**EXERCISE**: Where does the word "laid" occur in the data below? Copy each line that holds it.

**PROVIDED RECORDS**:

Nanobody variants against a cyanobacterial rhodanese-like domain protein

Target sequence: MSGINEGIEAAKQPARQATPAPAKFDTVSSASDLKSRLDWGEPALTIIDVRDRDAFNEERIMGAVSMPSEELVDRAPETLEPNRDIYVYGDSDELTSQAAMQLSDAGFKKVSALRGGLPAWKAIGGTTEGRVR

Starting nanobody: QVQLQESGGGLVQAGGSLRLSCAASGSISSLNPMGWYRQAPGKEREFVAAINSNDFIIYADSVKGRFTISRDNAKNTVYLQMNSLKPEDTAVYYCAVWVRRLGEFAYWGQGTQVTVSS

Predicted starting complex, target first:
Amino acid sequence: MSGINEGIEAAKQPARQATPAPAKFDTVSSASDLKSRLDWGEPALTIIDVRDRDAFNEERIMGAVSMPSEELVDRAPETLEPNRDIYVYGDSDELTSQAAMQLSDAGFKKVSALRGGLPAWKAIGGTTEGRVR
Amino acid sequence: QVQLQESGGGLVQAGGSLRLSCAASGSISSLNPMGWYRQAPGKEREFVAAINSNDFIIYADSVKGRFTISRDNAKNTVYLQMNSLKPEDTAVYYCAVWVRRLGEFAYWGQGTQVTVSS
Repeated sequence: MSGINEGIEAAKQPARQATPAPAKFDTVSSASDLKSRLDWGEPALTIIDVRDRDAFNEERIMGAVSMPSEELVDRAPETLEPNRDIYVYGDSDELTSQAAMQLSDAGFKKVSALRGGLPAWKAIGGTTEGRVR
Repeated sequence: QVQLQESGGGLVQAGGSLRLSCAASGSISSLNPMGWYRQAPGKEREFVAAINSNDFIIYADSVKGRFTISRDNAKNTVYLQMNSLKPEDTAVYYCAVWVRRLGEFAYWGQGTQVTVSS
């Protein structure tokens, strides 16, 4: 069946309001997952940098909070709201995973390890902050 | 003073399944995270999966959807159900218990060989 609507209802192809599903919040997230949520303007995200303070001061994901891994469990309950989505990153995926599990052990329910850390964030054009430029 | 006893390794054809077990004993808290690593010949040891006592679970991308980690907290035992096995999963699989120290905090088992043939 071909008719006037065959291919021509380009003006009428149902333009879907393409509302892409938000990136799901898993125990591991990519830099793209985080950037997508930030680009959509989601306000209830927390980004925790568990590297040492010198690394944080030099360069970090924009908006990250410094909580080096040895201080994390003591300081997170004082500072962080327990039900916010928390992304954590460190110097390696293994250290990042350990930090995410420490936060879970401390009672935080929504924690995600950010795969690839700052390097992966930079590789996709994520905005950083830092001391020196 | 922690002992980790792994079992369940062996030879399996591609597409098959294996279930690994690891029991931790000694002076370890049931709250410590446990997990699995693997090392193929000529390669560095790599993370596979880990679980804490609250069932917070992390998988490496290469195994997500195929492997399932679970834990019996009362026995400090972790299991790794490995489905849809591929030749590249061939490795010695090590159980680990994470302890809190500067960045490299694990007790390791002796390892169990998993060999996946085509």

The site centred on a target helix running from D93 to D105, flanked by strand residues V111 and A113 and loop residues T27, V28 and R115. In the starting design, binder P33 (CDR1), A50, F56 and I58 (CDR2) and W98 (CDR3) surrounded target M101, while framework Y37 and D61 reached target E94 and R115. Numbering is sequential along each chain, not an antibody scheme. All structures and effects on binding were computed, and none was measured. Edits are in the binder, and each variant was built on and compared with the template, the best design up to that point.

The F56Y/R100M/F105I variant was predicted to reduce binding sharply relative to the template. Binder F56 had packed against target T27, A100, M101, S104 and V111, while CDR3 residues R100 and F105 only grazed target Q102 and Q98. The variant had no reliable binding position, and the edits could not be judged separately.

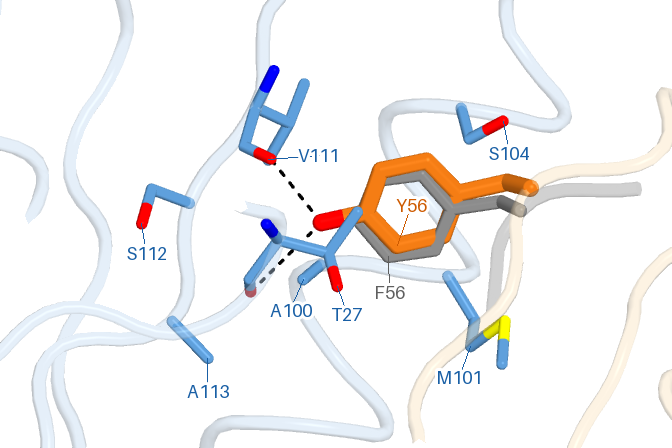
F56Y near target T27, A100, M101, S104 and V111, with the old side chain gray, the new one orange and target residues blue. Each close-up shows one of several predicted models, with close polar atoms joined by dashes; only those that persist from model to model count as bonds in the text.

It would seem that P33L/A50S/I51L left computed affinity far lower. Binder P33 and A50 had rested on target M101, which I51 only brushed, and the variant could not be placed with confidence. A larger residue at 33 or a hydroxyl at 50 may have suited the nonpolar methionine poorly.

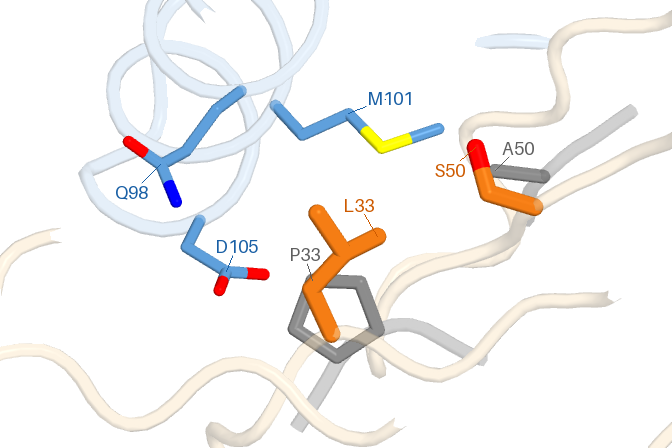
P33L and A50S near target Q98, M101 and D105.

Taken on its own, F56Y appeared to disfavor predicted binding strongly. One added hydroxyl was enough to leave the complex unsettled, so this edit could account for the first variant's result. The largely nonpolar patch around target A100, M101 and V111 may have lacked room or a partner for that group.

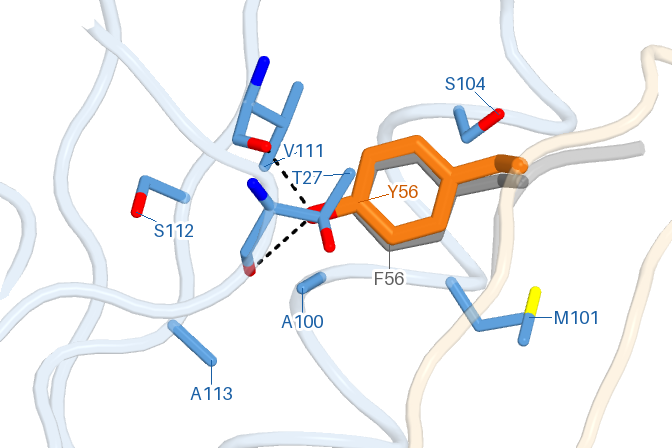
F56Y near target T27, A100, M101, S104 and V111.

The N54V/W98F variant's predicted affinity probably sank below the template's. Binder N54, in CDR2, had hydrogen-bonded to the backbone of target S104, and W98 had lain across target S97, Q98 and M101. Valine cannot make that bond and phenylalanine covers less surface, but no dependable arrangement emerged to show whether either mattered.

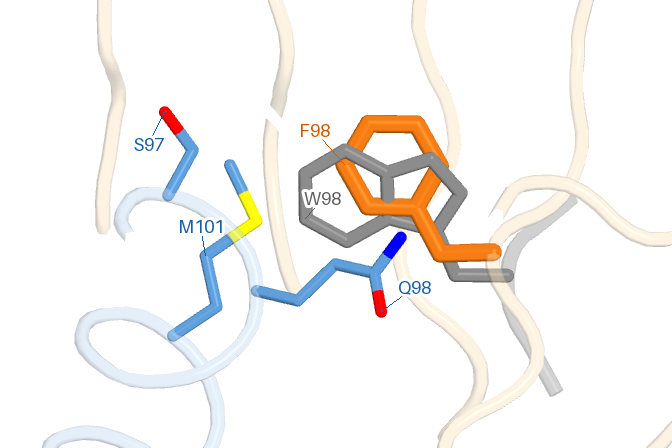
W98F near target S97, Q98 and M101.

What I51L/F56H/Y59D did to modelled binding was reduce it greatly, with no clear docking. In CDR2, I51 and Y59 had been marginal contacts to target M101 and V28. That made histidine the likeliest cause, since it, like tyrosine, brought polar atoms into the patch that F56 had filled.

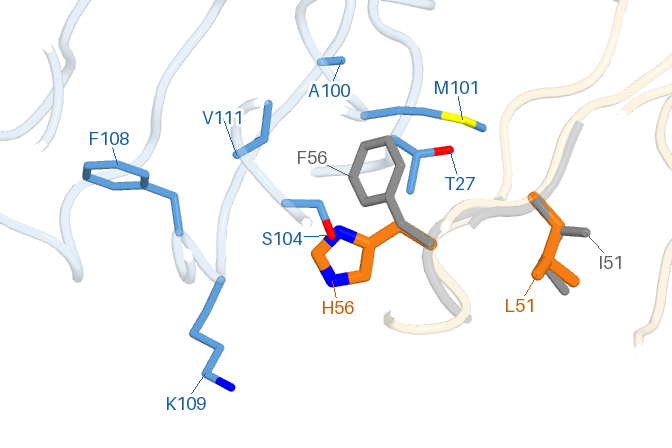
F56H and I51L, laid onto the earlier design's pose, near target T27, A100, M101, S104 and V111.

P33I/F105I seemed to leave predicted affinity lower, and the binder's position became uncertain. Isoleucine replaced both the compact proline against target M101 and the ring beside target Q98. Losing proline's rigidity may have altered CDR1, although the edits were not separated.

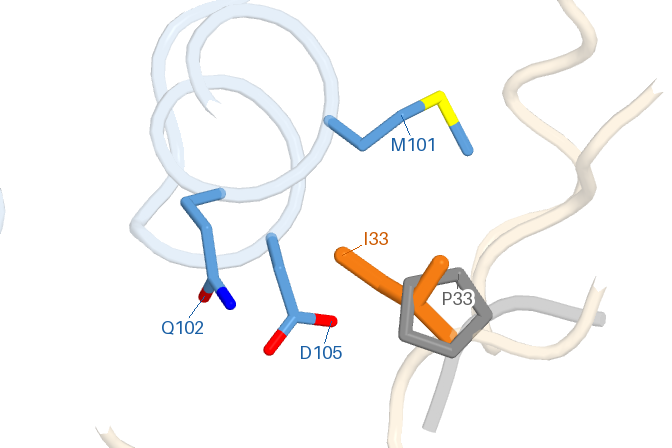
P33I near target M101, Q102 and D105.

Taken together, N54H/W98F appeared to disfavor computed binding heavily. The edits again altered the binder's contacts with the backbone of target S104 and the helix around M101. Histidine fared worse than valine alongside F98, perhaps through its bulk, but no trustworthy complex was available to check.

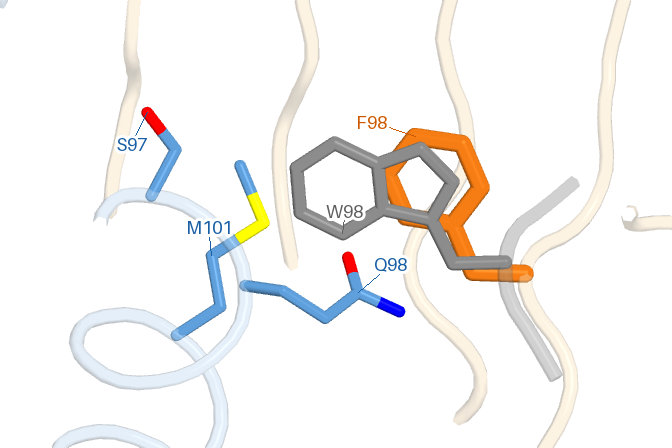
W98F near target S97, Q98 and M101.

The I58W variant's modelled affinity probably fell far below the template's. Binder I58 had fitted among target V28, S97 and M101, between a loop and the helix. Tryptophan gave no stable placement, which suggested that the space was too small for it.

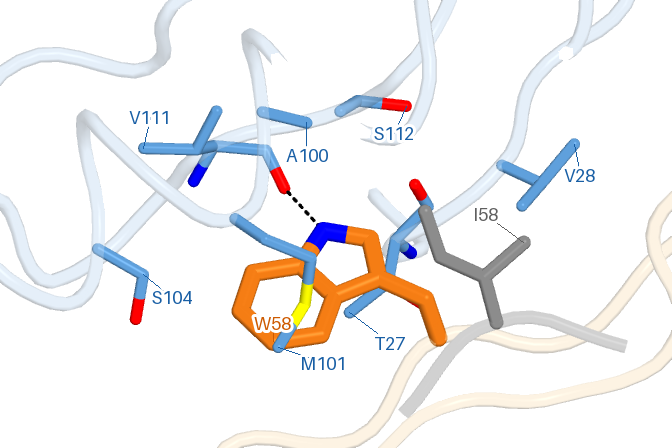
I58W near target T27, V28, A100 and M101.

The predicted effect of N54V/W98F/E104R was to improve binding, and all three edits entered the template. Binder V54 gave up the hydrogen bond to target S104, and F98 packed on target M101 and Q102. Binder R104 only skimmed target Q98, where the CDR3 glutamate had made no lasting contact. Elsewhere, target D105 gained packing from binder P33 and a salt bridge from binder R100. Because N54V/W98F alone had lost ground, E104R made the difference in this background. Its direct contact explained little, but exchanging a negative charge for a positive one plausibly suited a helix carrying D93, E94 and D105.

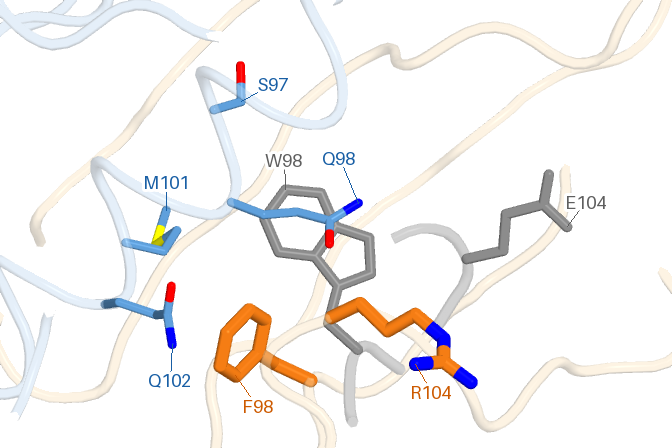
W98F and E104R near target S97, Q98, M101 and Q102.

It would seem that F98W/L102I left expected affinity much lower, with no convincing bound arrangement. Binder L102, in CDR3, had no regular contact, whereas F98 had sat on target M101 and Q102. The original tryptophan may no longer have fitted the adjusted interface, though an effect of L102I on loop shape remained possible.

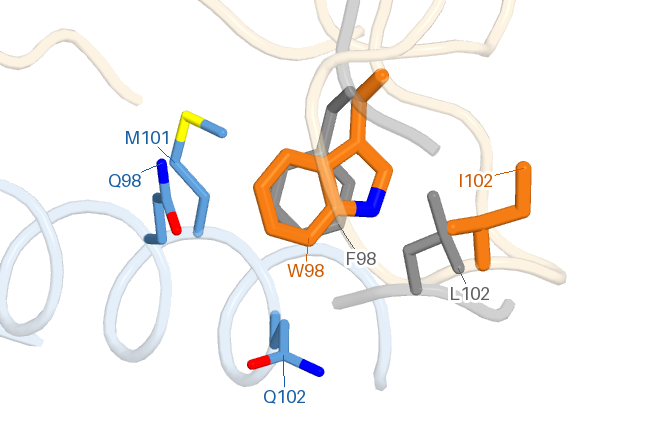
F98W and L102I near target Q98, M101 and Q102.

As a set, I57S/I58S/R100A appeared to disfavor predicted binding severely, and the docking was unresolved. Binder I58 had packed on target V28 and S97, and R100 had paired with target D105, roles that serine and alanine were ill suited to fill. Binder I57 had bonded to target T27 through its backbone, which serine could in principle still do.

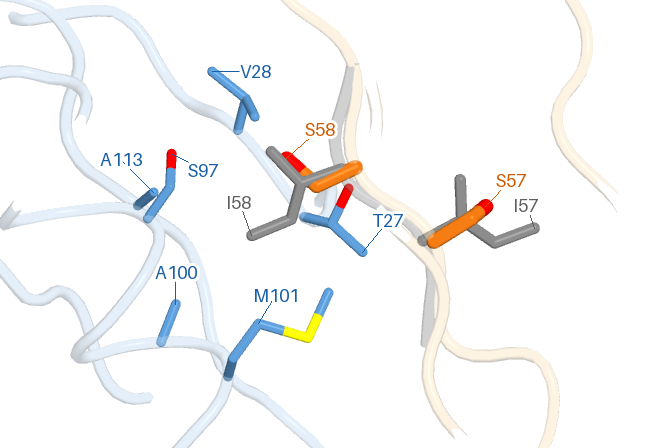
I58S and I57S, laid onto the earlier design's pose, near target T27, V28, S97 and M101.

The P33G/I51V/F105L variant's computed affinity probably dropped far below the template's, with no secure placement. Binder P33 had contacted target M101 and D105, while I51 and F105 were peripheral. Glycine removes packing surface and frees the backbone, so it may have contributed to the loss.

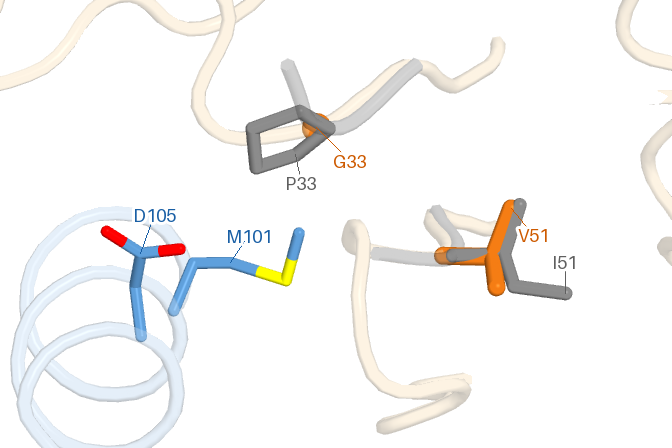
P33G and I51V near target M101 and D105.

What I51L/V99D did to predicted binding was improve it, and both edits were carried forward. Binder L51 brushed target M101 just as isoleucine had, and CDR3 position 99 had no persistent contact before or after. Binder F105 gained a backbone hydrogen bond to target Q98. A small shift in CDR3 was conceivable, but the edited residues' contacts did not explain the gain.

**RESPONSE TO THE TASK**:
F56H and I51L, laid onto the earlier design's pose, near target T27, A100, M101, S104 and V111.
I58S and I57S, laid onto the earlier design's pose, near target T27, V28, S97 and M101.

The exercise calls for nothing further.